Out of the goodness of my heart, I am going to respond to your questions. I am known for the goodness of my heart and I am known for responding to your questions.
So today I isolated, hand-picked, selected and chosen three of your queries and I am going to cover them at length, but not too long.
So the first one is, what happens when the same individual, the same patient, the same person or client has both narcissistic personality disorder and borderline personality disorder?
This condition is known as comorbidity. What happens when there is comorbid personality disorders?
It is a problem because, for example, the narcissist does not have empathy. The borderline has empathy. The narcissist has no access to positive emotions, does not experience them. The borderline experiences an avalanche of dysregulated, overwhelming drowning emotions.
The new name of borderline personality disorder is emotional dysregulated disorder.
So how to reconcile the two? Will the individual be emotionless or will it be too emotional, hyper-emotive? Will the individual be dysempathic or hyper-empathic, highly sensitive person?
So this is your first question.
Second question has to do with people pleasing, another variant of people pleasing.
And the third question has to do, what else, with gender roles and sex in modern society following on my interminable series of videos on the topic. And of course I'll take a jibe at MGTOW and similar intellectually challenged movements online because I love to do this.
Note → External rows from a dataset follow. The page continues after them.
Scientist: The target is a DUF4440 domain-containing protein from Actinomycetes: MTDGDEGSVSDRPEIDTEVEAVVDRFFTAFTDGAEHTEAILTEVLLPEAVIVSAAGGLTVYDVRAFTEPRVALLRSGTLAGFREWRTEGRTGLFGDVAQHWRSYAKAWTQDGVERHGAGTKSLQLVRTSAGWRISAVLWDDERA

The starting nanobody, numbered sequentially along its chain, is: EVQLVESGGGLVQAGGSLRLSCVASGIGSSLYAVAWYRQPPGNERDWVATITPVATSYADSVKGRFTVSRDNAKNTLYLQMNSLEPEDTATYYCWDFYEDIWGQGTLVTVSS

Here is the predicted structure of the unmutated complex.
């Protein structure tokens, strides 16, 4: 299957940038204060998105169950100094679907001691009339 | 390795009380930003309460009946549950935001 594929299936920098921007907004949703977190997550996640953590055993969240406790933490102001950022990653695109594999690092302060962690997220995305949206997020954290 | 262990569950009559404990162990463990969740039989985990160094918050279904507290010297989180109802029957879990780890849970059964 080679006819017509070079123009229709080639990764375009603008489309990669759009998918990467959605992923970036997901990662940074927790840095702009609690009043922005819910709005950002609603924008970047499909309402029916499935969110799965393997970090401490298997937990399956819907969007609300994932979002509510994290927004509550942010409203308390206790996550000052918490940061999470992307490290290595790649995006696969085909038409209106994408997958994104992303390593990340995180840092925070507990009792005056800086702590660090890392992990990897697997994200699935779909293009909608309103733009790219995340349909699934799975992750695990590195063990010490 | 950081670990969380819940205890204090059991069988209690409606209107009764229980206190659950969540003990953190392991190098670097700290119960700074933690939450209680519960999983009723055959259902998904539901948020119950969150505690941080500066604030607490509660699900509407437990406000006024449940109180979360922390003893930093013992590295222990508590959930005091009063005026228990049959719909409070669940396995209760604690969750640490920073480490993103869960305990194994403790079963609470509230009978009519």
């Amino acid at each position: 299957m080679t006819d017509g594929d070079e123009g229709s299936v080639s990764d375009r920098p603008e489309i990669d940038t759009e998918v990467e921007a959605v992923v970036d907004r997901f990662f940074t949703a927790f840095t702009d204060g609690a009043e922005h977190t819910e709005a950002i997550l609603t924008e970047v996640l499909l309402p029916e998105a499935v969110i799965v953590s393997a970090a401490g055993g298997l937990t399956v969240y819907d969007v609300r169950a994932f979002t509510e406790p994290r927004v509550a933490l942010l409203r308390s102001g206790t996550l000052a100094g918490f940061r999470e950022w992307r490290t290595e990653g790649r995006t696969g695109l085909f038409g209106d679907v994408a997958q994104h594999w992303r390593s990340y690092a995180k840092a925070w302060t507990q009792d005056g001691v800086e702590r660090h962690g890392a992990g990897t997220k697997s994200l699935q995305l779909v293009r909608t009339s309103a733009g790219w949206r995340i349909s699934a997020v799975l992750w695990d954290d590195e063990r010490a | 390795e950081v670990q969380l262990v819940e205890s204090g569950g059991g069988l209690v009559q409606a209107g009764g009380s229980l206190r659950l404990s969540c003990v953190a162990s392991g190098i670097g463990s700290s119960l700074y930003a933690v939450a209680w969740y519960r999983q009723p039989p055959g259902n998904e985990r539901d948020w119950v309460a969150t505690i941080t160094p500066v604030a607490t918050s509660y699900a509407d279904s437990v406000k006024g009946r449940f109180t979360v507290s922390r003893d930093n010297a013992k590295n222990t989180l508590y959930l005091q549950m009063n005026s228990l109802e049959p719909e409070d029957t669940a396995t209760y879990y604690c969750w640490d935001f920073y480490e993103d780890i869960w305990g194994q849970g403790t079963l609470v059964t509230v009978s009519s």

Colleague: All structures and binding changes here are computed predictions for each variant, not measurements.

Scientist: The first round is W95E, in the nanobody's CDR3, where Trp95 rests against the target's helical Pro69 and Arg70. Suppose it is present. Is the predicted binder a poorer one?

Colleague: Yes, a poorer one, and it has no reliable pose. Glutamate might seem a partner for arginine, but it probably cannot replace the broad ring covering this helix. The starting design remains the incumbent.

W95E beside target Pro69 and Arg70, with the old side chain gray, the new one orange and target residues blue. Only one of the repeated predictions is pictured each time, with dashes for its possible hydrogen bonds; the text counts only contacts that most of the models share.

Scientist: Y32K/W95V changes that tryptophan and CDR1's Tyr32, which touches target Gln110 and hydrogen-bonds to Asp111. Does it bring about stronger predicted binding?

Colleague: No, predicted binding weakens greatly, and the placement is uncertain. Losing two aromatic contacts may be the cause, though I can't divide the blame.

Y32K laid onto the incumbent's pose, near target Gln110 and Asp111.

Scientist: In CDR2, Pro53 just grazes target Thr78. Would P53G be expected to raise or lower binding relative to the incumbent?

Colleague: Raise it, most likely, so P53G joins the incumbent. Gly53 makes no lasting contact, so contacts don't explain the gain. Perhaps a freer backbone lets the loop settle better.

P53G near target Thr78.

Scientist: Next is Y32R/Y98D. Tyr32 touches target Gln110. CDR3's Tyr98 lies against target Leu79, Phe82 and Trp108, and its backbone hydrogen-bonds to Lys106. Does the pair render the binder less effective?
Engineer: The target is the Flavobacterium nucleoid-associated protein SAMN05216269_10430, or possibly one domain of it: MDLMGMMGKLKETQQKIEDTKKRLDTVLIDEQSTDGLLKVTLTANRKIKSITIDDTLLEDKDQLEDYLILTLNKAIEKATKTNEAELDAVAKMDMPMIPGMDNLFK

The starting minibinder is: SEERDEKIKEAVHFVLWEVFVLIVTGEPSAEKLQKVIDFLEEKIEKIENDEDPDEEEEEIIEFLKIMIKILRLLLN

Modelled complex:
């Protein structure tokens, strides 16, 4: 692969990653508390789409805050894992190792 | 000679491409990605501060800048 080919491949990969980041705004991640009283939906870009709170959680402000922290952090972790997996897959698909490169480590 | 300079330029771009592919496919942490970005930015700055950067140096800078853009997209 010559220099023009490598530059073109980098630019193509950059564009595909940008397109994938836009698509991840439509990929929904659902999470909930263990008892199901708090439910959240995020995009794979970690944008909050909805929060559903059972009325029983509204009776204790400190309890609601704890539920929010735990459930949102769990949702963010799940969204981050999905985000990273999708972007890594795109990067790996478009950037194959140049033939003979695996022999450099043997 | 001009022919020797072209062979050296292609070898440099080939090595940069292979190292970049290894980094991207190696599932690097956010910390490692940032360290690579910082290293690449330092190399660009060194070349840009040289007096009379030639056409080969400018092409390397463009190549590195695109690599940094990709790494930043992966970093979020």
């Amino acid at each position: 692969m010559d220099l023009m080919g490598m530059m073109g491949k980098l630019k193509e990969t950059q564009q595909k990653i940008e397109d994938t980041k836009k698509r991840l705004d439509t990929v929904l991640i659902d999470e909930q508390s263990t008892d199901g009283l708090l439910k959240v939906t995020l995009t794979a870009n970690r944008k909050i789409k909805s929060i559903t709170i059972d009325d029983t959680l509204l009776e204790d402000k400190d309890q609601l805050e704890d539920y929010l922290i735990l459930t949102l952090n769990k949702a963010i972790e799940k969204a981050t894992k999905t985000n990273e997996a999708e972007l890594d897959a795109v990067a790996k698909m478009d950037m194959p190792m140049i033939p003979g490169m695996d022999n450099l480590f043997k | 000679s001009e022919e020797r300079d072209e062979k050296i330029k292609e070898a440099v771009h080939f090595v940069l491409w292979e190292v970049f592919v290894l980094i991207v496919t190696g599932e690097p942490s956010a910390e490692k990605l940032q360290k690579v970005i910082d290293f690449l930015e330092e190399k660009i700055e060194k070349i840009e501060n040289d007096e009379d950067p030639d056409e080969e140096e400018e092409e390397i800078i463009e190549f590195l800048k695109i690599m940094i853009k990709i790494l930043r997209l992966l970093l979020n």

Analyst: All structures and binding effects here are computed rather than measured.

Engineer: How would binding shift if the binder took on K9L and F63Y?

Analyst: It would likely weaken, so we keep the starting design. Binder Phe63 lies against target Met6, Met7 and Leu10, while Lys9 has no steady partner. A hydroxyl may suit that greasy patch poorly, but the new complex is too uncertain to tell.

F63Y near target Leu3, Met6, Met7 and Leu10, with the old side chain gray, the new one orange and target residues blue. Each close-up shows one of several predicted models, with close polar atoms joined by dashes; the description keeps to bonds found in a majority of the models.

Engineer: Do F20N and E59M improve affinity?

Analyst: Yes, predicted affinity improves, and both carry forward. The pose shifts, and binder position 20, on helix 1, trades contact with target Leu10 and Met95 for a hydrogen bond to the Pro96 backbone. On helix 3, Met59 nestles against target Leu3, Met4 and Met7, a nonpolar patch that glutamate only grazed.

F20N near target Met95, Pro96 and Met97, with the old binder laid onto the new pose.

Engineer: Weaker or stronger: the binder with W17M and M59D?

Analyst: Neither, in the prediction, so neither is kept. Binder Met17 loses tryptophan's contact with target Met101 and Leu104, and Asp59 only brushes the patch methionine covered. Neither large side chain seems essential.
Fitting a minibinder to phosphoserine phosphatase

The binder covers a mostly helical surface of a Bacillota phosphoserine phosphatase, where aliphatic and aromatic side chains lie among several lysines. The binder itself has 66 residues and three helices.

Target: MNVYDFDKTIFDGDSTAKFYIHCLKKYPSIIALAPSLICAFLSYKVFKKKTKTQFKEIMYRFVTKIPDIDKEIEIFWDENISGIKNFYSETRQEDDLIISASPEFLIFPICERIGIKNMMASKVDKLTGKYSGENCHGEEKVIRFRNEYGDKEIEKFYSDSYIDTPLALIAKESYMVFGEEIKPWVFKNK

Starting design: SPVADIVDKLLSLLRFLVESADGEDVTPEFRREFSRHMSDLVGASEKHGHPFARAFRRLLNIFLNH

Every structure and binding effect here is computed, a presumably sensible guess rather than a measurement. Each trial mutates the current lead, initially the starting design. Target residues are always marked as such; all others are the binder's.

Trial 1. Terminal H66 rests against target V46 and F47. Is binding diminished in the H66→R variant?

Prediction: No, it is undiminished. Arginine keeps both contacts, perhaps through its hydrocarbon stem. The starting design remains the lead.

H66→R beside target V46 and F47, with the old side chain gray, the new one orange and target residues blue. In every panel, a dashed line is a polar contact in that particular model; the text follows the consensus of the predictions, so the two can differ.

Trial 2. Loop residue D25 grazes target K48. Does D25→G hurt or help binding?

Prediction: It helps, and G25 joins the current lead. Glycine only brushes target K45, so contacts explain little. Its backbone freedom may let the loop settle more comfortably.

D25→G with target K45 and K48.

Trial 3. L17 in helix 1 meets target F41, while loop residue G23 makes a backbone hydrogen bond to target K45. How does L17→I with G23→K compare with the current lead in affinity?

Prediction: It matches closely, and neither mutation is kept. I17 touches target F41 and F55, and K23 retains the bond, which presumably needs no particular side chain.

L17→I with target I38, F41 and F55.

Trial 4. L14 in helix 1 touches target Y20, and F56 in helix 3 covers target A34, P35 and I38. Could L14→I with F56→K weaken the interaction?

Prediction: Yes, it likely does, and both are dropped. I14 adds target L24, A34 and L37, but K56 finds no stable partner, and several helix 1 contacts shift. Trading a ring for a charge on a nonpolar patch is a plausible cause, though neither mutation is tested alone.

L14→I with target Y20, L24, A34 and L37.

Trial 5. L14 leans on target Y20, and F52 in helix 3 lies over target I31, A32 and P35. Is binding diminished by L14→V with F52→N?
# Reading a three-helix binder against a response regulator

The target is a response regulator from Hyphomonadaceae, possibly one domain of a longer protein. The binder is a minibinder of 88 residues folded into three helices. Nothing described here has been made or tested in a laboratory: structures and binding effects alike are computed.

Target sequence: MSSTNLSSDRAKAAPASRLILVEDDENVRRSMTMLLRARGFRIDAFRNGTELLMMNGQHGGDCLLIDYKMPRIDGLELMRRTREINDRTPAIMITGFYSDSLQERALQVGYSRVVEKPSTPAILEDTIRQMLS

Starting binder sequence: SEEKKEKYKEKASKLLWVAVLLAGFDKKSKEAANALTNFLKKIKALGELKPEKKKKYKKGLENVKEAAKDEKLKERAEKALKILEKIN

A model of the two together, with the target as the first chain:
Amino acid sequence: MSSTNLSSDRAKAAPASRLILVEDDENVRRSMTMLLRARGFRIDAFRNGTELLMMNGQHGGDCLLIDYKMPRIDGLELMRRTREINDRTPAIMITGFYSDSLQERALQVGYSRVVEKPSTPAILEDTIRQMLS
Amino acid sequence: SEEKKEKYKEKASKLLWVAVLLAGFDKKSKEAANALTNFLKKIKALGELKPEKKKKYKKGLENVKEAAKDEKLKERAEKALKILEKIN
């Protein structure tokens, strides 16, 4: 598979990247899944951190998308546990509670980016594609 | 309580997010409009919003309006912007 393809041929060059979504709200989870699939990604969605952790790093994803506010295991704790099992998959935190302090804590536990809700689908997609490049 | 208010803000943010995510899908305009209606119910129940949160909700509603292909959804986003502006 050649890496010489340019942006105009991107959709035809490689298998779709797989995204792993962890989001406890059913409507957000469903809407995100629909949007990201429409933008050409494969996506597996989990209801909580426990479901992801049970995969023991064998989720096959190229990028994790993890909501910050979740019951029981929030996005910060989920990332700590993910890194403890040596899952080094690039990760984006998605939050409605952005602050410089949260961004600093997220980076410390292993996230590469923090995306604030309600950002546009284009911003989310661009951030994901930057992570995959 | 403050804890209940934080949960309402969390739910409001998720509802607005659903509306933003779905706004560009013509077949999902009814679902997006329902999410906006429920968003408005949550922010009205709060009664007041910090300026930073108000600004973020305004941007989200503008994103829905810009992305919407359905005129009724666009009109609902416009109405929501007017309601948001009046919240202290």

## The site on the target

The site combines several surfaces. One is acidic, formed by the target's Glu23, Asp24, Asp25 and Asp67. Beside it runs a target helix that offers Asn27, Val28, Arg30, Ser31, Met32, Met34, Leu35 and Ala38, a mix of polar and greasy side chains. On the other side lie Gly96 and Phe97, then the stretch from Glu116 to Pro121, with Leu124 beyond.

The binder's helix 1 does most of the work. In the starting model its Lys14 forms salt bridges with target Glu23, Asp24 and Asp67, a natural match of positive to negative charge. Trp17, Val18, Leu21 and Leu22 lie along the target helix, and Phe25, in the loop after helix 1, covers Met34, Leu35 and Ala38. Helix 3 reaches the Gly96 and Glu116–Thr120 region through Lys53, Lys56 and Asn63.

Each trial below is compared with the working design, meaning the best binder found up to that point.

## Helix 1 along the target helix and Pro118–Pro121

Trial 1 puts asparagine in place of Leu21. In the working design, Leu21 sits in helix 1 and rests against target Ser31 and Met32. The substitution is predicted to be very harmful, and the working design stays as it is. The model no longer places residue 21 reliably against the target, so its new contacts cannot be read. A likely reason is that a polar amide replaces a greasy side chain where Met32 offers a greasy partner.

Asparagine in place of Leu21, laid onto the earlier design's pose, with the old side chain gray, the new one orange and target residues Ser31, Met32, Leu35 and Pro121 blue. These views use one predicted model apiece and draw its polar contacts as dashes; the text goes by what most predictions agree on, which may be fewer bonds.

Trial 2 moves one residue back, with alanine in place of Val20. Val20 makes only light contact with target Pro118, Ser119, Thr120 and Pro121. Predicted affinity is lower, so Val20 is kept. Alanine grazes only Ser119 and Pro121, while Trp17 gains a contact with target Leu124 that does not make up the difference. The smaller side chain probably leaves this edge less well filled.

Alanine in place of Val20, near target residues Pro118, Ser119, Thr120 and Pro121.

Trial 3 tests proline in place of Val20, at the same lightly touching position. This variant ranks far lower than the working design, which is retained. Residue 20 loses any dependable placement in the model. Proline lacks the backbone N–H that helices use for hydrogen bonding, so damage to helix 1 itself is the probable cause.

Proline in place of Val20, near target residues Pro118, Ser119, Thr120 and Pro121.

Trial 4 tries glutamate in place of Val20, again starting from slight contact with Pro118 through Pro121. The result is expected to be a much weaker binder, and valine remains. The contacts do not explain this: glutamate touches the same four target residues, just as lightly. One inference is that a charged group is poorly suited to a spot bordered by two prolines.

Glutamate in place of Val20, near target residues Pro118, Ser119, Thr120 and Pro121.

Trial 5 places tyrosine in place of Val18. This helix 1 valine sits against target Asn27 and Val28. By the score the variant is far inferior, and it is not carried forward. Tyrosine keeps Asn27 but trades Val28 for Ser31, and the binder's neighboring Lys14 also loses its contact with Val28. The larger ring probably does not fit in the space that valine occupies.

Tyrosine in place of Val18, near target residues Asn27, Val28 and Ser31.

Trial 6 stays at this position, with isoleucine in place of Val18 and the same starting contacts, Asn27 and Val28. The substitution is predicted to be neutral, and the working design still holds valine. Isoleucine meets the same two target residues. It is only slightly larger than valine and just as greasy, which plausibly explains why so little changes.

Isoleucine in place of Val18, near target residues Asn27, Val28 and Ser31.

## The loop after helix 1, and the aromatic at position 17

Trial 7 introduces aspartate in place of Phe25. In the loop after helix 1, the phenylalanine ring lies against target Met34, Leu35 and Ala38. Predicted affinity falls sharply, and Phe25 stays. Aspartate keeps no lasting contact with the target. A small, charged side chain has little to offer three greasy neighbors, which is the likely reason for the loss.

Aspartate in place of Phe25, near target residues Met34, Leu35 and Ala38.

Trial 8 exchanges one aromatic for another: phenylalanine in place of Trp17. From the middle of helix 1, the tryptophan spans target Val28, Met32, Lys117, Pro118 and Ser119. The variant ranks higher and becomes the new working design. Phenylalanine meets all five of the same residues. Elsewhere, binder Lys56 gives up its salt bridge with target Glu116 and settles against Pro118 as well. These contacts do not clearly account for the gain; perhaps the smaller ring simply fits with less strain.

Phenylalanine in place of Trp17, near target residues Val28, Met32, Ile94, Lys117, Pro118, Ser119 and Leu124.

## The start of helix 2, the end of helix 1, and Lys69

Ok, and because they are easy targets, I may add.
Ok, Shoshanim, let's start.
The comorbidity of narcissistic and borderline personality disorders, NPD and BPD. This comorbidity is counterintuitive.
Narcissism and borderline seem to be mutually exclusive.
Both borderlines and narcissists are grandiose. But the borderline possesses warm empathy, empathy founded on emotions. The borderline possesses emotions to start with, the whole panoply of emotions, very powerful emotions, dysregulated, uncontrollable emotions, emotions that overwhelm and drown the borderline.
Borderline is emotionality, but the narcissist lacks emotions. He actually has the emotions, but he lacks access to all positive emotions.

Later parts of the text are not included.